A new paper from our lab revisited the question of how well mRNA levels reflect protein variances across different tumors and normal tissues using CPTAC data.
The levels of mRNA in the cell is very commonly measured as a readout of genome output. In the last few years, there has been an increasing realization among scientists of the imperfect correlation between mRNA and protein levels. Although a robust correlation exists between protein and mRNA across different genes (i.e., highly abundant mRNAs tend to produce highly abundant proteins within a cell), there is often only modest correlation between the fold-change of a particular mRNA and the corresponding change of the protein it produces upon perturbation or disease.

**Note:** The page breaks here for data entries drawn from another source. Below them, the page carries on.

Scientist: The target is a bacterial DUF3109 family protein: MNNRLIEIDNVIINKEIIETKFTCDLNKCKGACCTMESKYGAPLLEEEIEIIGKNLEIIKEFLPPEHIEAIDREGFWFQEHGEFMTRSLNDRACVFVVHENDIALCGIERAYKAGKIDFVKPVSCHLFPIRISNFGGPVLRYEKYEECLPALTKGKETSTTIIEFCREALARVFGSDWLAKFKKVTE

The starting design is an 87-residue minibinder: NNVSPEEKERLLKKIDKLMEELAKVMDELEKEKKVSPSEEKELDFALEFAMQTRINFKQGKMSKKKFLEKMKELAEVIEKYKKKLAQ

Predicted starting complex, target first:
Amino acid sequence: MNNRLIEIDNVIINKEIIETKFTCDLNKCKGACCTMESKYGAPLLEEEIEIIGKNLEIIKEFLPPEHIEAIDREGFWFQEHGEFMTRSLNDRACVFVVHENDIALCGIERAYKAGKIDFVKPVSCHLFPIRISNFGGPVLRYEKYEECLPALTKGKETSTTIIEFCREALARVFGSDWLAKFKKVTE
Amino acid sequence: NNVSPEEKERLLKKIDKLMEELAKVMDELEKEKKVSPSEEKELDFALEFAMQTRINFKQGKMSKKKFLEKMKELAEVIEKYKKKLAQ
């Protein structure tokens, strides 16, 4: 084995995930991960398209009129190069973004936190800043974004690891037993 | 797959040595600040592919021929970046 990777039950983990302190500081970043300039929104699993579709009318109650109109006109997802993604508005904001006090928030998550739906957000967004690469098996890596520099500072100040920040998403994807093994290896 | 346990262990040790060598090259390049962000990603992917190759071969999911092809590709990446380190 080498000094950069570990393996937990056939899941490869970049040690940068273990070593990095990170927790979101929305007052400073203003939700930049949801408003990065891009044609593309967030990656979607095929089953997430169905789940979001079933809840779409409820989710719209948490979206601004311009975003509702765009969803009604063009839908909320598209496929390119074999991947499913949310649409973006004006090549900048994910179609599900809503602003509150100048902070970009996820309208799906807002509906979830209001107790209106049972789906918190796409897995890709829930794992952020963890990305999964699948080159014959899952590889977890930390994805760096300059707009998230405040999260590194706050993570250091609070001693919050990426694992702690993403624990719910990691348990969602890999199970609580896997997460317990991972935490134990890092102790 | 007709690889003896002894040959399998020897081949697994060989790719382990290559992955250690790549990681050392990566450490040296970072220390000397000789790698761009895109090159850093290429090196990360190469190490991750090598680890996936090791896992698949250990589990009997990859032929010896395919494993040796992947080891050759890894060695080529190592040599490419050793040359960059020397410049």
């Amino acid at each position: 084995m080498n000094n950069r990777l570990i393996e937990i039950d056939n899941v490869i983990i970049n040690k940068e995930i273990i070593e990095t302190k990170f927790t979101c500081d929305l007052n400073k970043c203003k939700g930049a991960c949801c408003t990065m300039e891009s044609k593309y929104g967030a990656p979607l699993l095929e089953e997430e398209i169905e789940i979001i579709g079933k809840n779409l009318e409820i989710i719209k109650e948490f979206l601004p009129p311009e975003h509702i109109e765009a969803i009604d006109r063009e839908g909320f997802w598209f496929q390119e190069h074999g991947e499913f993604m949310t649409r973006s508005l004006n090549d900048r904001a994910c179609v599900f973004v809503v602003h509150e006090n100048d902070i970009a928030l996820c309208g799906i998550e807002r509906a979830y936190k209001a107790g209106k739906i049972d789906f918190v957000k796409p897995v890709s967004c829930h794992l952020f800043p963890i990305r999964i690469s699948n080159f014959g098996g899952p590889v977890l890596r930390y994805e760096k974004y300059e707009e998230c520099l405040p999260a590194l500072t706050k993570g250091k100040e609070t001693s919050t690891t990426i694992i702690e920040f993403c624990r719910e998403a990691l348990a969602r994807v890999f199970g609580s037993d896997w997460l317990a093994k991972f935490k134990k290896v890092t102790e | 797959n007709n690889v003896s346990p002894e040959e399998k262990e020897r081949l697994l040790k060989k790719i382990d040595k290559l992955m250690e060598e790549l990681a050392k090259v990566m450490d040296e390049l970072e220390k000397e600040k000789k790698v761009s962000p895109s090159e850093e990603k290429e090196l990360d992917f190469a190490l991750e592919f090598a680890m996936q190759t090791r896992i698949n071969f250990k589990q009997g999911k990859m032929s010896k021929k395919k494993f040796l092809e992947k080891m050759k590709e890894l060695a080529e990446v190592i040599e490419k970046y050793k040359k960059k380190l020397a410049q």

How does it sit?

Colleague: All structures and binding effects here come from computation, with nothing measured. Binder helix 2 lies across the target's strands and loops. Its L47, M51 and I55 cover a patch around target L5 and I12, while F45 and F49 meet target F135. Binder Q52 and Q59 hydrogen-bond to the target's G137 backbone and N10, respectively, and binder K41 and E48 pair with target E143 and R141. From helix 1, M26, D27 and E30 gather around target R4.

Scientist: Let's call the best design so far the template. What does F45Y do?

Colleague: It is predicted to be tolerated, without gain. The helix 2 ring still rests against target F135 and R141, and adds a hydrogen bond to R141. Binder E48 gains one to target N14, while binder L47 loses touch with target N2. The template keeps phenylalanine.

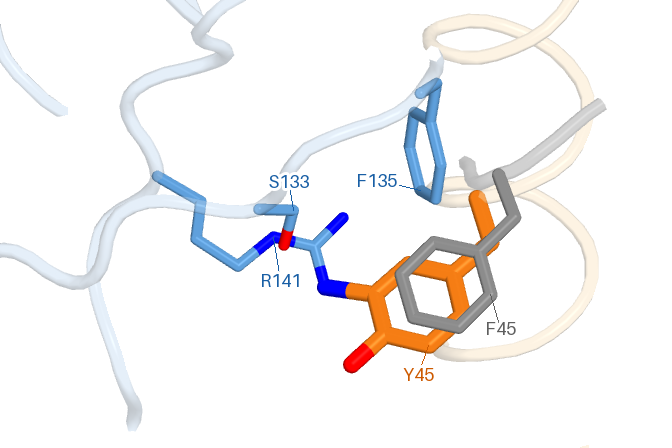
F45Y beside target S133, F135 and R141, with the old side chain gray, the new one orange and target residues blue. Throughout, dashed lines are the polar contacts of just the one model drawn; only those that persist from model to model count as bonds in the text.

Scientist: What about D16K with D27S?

This unexplained protein variance may be attributed, in part, to the many post-transcriptional and post-translational regulatory mechanisms that modulate protein concentration in the cell. For example, large multi-protein complexes are known to buffer gene copy number changes, because the subunits that are surplus to the stoichiometry of assembly cannot fold properly, and become degraded by the cell. Other mechanisms such as gene-specific translation rates of mRNA also contribute to the biophysical and biological barriers that uncouple the mRNA and protein layers of biological information. These mechanisms are usually not directly revealed from transcriptomics data that aim tp measure differentially expressed mRNA. As a result, there is a need to examine critically mRNA- protein relationship, and the refinement of methods to predict protein changes from mRNA data is a relevant goal to many fields of biomedical research.
In a recent paper, we built on prior work and trained multiple machine learning models to predict the across-sample protein variance from RNA-seq data. We saw huge gene-wise differences in predictability. We found that up to 1/3 of proteins are poorly predicted by mRNA. Surprisingly, we saw many proteins show very poor correlation with their cognate mRNA but instead a strong correlation with another transcript, which are usually but not always their known protein-protein interaction partners. The data suggests degradation of supernumerary interactors is a driver of protein levels. While this was known for large complexes, this phenomenon is widespread and affects many small stable complexes incl. propionyl-CoA carboxylase, mito. calcium uniporter, calcineurin, etc.
Importantly, we found that prior selection of mRNA features, i.e., pre-selecting some genes that may predict the levels of a proteins not only improved protein predictions, but may also help find new protein-level driver genes. For example, using a directed graph model, we predict that the LACTB mRNA may have an outsized effect on mitochondrial ribosome protein abundance. The paper “widespread post-transcriptional regulation of protein abundance by interacting partners” by Himangi Srivastava, Mike Lippincott, Jordan Currie, and the Maggie Lam Lab can be found on PLoS Computational Biology.